WASHINGTON — Drug and medical-device company Abbott Laboratories reports earnings for the fourth quarter and full-year 2009 on Wednesday. The following is a summary of key developments and analyst opinion related to the period.

OVERVIEW: During the period, Abbott continued its recent string of acquisitions with Starlims Technologies, a company that makes software used to manage laboratory testing. The company has snatched up a slew of small-to-midsize companies in recent months, including contact lens solution maker Advanced Medical Optics, and Evalve, a maker of heart repair equipment.
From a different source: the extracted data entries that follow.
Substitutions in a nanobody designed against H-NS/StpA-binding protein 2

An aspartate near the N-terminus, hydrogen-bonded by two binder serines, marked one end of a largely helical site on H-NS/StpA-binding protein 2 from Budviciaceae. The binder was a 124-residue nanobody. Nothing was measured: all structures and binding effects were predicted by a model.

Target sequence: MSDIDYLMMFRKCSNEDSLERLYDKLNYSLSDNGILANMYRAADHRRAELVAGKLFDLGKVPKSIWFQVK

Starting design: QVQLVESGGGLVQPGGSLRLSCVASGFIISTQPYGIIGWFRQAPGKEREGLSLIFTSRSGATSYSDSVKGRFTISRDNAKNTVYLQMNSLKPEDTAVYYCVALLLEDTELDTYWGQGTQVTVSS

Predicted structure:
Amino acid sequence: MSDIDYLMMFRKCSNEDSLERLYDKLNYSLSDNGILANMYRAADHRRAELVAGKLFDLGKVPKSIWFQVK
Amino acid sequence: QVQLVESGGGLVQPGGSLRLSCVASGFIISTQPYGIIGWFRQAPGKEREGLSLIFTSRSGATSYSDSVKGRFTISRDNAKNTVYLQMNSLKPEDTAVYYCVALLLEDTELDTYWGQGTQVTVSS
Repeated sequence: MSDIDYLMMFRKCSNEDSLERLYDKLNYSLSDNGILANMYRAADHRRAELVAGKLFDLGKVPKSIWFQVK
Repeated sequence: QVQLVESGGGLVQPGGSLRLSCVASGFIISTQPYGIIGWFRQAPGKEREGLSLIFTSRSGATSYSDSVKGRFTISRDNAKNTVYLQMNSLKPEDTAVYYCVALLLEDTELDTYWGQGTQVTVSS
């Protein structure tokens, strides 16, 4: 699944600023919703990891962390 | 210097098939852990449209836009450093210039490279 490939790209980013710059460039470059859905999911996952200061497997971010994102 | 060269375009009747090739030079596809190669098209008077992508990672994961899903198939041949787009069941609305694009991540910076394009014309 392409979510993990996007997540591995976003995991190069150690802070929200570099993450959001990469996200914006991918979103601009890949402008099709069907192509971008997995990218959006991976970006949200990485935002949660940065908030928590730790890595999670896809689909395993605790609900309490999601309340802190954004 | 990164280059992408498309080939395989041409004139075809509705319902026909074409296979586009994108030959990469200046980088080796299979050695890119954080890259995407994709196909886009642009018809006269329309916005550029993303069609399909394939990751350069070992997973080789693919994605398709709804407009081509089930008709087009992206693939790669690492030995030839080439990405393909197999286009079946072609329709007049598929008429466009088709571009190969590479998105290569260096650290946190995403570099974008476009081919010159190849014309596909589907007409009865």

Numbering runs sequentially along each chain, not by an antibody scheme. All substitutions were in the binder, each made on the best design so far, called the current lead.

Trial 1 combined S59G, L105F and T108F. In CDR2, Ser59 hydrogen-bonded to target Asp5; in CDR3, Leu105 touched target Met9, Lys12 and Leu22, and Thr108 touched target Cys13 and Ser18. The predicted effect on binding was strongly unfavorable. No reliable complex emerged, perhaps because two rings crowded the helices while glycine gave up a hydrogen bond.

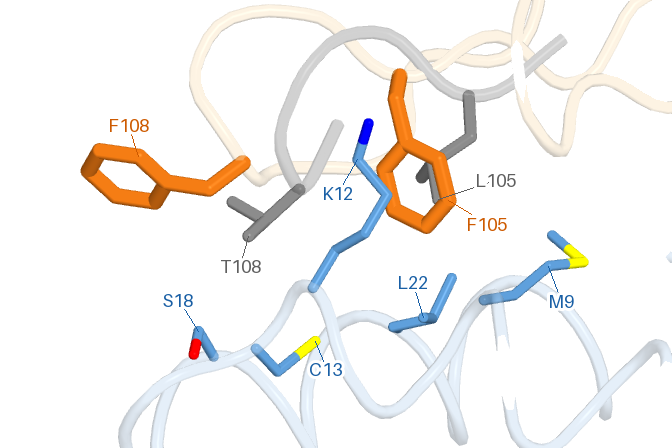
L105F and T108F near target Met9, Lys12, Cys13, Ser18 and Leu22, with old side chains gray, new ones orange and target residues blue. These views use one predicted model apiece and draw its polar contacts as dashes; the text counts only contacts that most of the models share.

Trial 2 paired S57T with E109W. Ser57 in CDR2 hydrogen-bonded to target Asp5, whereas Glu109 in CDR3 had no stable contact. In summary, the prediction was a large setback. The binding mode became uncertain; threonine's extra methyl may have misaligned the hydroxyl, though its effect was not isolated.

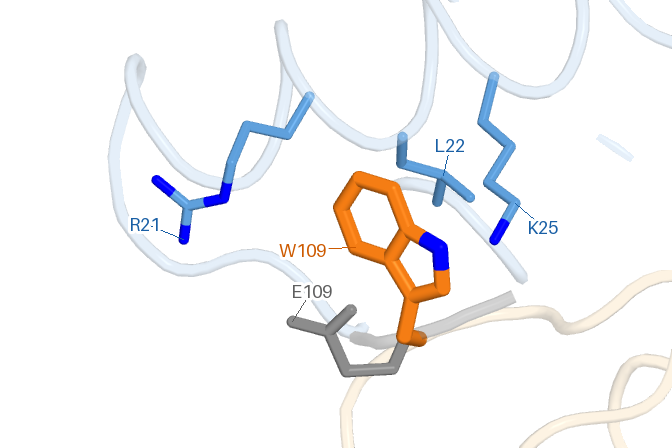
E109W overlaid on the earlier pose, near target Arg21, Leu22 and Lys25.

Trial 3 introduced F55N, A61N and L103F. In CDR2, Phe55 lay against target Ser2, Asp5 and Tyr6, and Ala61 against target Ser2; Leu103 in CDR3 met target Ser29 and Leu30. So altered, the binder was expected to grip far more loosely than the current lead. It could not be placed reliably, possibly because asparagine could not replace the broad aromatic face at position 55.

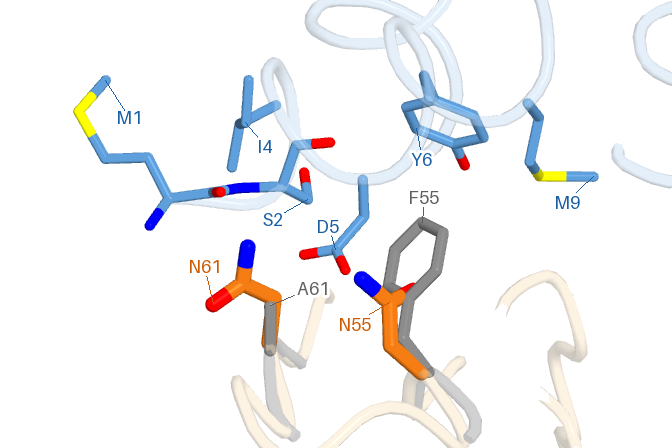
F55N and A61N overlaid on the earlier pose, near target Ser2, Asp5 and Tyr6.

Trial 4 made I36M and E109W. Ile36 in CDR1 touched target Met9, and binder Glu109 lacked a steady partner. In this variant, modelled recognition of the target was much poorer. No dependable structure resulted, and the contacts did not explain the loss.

After the quarter ended, Abbott faced two high-profile regulatory actions related to its weight loss and cholesterol drug franchises. Last week European regulators halted marketing of the drug sibutramine based on data showing it increases the risk of heart attack and stroke when used by heart disease patients. The U.S. Food and Drug Administration placed warnings about the risks on the diet pill, but did not curtail marketing.

Earlier this month the North Chicago company agreed to pay $22.5 million to settle allegations from state prosecutors that it tried to block generic competition to cholesterol medication Tricor.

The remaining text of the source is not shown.